_EXERCISE REQUIREMENTS:_ Although the entries contain pictures, write out only their text, exactly as it stands.

_MATERIAL SHOWN:_

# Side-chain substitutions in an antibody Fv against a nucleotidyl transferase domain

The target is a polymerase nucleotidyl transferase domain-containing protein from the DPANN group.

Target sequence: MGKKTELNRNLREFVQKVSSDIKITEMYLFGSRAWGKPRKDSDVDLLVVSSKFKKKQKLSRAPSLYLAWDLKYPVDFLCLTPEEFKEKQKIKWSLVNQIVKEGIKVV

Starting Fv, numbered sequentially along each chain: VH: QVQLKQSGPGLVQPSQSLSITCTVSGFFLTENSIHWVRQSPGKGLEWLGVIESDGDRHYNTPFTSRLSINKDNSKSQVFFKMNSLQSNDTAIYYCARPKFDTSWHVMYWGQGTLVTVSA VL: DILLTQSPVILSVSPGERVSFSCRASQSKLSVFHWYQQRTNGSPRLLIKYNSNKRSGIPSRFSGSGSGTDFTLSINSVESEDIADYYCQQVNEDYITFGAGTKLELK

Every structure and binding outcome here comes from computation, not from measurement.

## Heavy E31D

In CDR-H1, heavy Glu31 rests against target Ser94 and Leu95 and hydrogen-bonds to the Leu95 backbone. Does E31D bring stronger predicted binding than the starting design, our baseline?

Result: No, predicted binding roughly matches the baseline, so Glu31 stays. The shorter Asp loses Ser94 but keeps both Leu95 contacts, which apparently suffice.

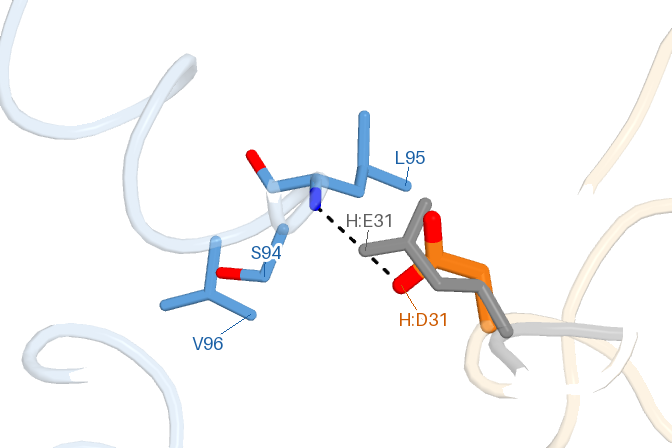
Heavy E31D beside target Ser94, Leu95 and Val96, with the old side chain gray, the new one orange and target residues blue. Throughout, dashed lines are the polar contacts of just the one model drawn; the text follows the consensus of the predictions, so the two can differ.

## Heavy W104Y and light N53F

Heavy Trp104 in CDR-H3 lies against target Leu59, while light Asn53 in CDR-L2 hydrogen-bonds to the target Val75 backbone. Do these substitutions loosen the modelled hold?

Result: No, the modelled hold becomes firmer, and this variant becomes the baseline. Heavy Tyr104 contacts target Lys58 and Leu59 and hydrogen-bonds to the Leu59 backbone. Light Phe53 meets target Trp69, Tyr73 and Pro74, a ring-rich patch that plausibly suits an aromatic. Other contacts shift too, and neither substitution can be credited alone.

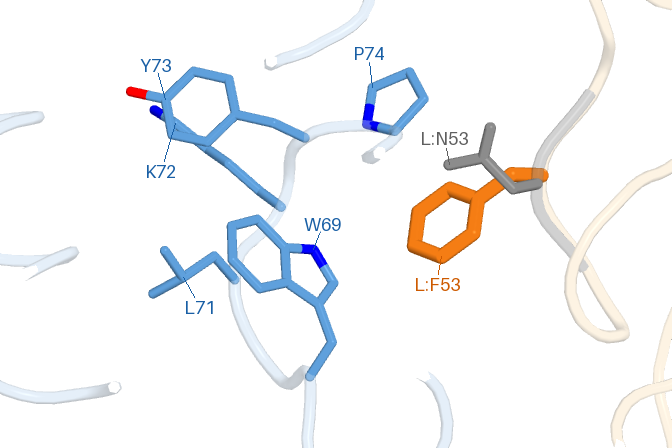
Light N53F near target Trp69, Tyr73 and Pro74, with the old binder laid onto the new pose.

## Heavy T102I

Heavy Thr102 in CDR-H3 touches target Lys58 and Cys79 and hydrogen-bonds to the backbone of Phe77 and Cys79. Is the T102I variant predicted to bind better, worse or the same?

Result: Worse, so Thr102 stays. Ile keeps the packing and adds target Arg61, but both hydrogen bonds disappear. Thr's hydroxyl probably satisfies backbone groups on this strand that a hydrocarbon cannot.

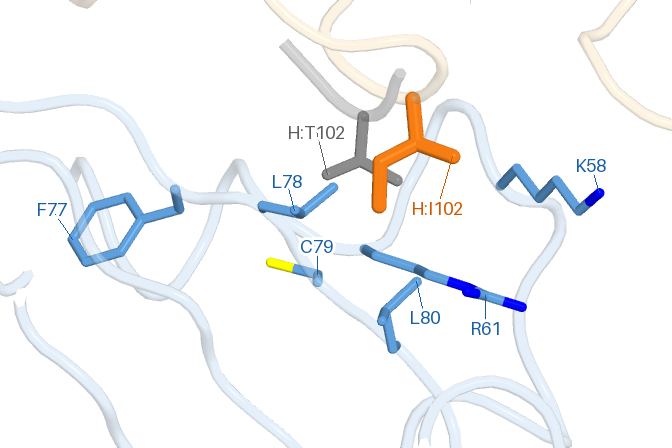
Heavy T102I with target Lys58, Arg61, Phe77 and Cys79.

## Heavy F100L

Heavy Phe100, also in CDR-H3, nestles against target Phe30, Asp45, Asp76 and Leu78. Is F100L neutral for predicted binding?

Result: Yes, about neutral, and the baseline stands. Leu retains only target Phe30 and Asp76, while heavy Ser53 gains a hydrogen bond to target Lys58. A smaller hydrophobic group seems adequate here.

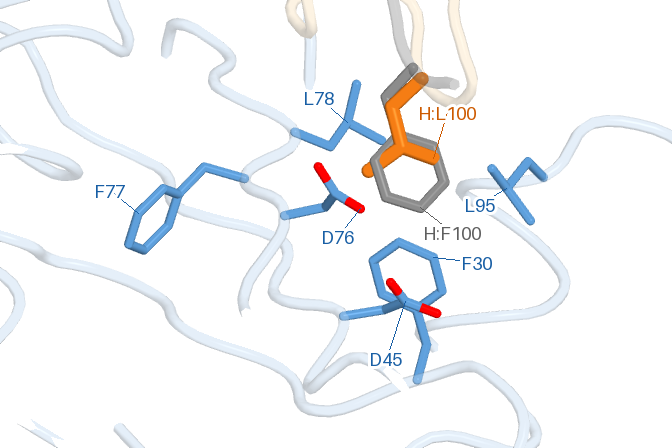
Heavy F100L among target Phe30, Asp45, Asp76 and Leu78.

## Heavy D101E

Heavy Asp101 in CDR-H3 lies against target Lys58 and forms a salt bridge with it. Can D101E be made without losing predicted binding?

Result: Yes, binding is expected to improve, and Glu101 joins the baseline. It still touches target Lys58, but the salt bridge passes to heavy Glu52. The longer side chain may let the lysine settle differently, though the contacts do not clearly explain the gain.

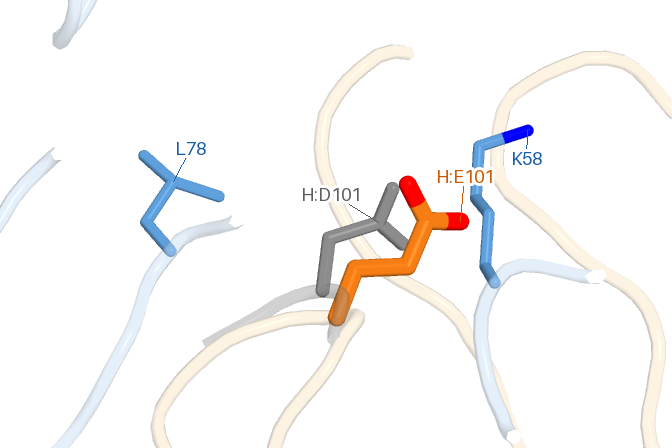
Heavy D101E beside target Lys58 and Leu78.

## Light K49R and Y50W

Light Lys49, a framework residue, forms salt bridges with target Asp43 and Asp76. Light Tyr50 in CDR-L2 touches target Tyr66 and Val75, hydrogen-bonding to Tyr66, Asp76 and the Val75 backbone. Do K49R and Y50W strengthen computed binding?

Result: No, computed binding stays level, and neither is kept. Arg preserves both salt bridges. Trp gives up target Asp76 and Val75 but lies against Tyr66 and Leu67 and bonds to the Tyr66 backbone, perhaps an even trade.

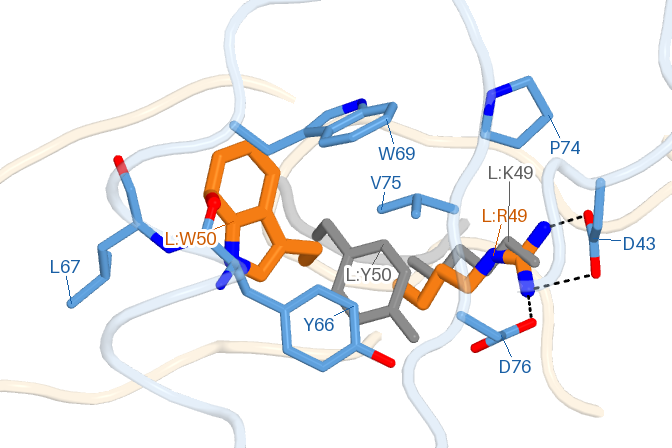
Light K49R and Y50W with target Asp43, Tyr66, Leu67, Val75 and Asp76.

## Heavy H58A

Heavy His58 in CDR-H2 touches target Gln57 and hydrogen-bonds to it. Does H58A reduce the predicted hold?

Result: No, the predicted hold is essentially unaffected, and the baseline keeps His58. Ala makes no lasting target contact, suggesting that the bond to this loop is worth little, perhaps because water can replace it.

_YOUR SOLUTION:_
# Side-chain substitutions in an antibody Fv against a nucleotidyl transferase domain

The target is a polymerase nucleotidyl transferase domain-containing protein from the DPANN group.

Target sequence: MGKKTELNRNLREFVQKVSSDIKITEMYLFGSRAWGKPRKDSDVDLLVVSSKFKKKQKLSRAPSLYLAWDLKYPVDFLCLTPEEFKEKQKIKWSLVNQIVKEGIKVV

Starting Fv, numbered sequentially along each chain: VH: QVQLKQSGPGLVQPSQSLSITCTVSGFFLTENSIHWVRQSPGKGLEWLGVIESDGDRHYNTPFTSRLSINKDNSKSQVFFKMNSLQSNDTAIYYCARPKFDTSWHVMYWGQGTLVTVSA VL: DILLTQSPVILSVSPGERVSFSCRASQSKLSVFHWYQQRTNGSPRLLIKYNSNKRSGIPSRFSGSGSGTDFTLSINSVESEDIADYYCQQVNEDYITFGAGTKLELK

Every structure and binding outcome here comes from computation, not from measurement.

## Heavy E31D

In CDR-H1, heavy Glu31 rests against target Ser94 and Leu95 and hydrogen-bonds to the Leu95 backbone. Does E31D bring stronger predicted binding than the starting design, our baseline?

Result: No, predicted binding roughly matches the baseline, so Glu31 stays. The shorter Asp loses Ser94 but keeps both Leu95 contacts, which apparently suffice.

Heavy E31D beside target Ser94, Leu95 and Val96, with the old side chain gray, the new one orange and target residues blue. Throughout, dashed lines are the polar contacts of just the one model drawn; the text follows the consensus of the predictions, so the two can differ.

## Heavy W104Y and light N53F

Heavy Trp104 in CDR-H3 lies against target Leu59, while light Asn53 in CDR-L2 hydrogen-bonds to the target Val75 backbone. Do these substitutions loosen the modelled hold?

Result: No, the modelled hold becomes firmer, and this variant becomes the baseline. Heavy Tyr104 contacts target Lys58 and Leu59 and hydrogen-bonds to the Leu59 backbone. Light Phe53 meets target Trp69, Tyr73 and Pro74, a ring-rich patch that plausibly suits an aromatic. Other contacts shift too, and neither substitution can be credited alone.

Light N53F near target Trp69, Tyr73 and Pro74, with the old binder laid onto the new pose.

## Heavy T102I

Heavy Thr102 in CDR-H3 touches target Lys58 and Cys79 and hydrogen-bonds to the backbone of Phe77 and Cys79. Is the T102I variant predicted to bind better, worse or the same?

Result: Worse, so Thr102 stays. Ile keeps the packing and adds target Arg61, but both hydrogen bonds disappear. Thr's hydroxyl probably satisfies backbone groups on this strand that a hydrocarbon cannot.

Heavy T102I with target Lys58, Arg61, Phe77 and Cys79.

## Heavy F100L

Heavy Phe100, also in CDR-H3, nestles against target Phe30, Asp45, Asp76 and Leu78. Is F100L neutral for predicted binding?

Result: Yes, about neutral, and the baseline stands. Leu retains only target Phe30 and Asp76, while heavy Ser53 gains a hydrogen bond to target Lys58. A smaller hydrophobic group seems adequate here.

Heavy F100L among target Phe30, Asp45, Asp76 and Leu78.

## Heavy D101E

Heavy Asp101 in CDR-H3 lies against target Lys58 and forms a salt bridge with it. Can D101E be made without losing predicted binding?

Result: Yes, binding is expected to improve, and Glu101 joins the baseline. It still touches target Lys58, but the salt bridge passes to heavy Glu52. The longer side chain may let the lysine settle differently, though the contacts do not clearly explain the gain.

Heavy D101E beside target Lys58 and Leu78.

## Light K49R and Y50W

Light Lys49, a framework residue, forms salt bridges with target Asp43 and Asp76. Light Tyr50 in CDR-L2 touches target Tyr66 and Val75, hydrogen-bonding to Tyr66, Asp76 and the Val75 backbone. Do K49R and Y50W strengthen computed binding?

Result: No, computed binding stays level, and neither is kept. Arg preserves both salt bridges. Trp gives up target Asp76 and Val75 but lies against Tyr66 and Leu67 and bonds to the Tyr66 backbone, perhaps an even trade.

Light K49R and Y50W with target Asp43, Tyr66, Leu67, Val75 and Asp76.

## Heavy H58A

Heavy His58 in CDR-H2 touches target Gln57 and hydrogen-bonds to it. Does H58A reduce the predicted hold?

Result: No, the predicted hold is essentially unaffected, and the baseline keeps His58. Ala makes no lasting target contact, suggesting that the bond to this loop is worth little, perhaps because water can replace it.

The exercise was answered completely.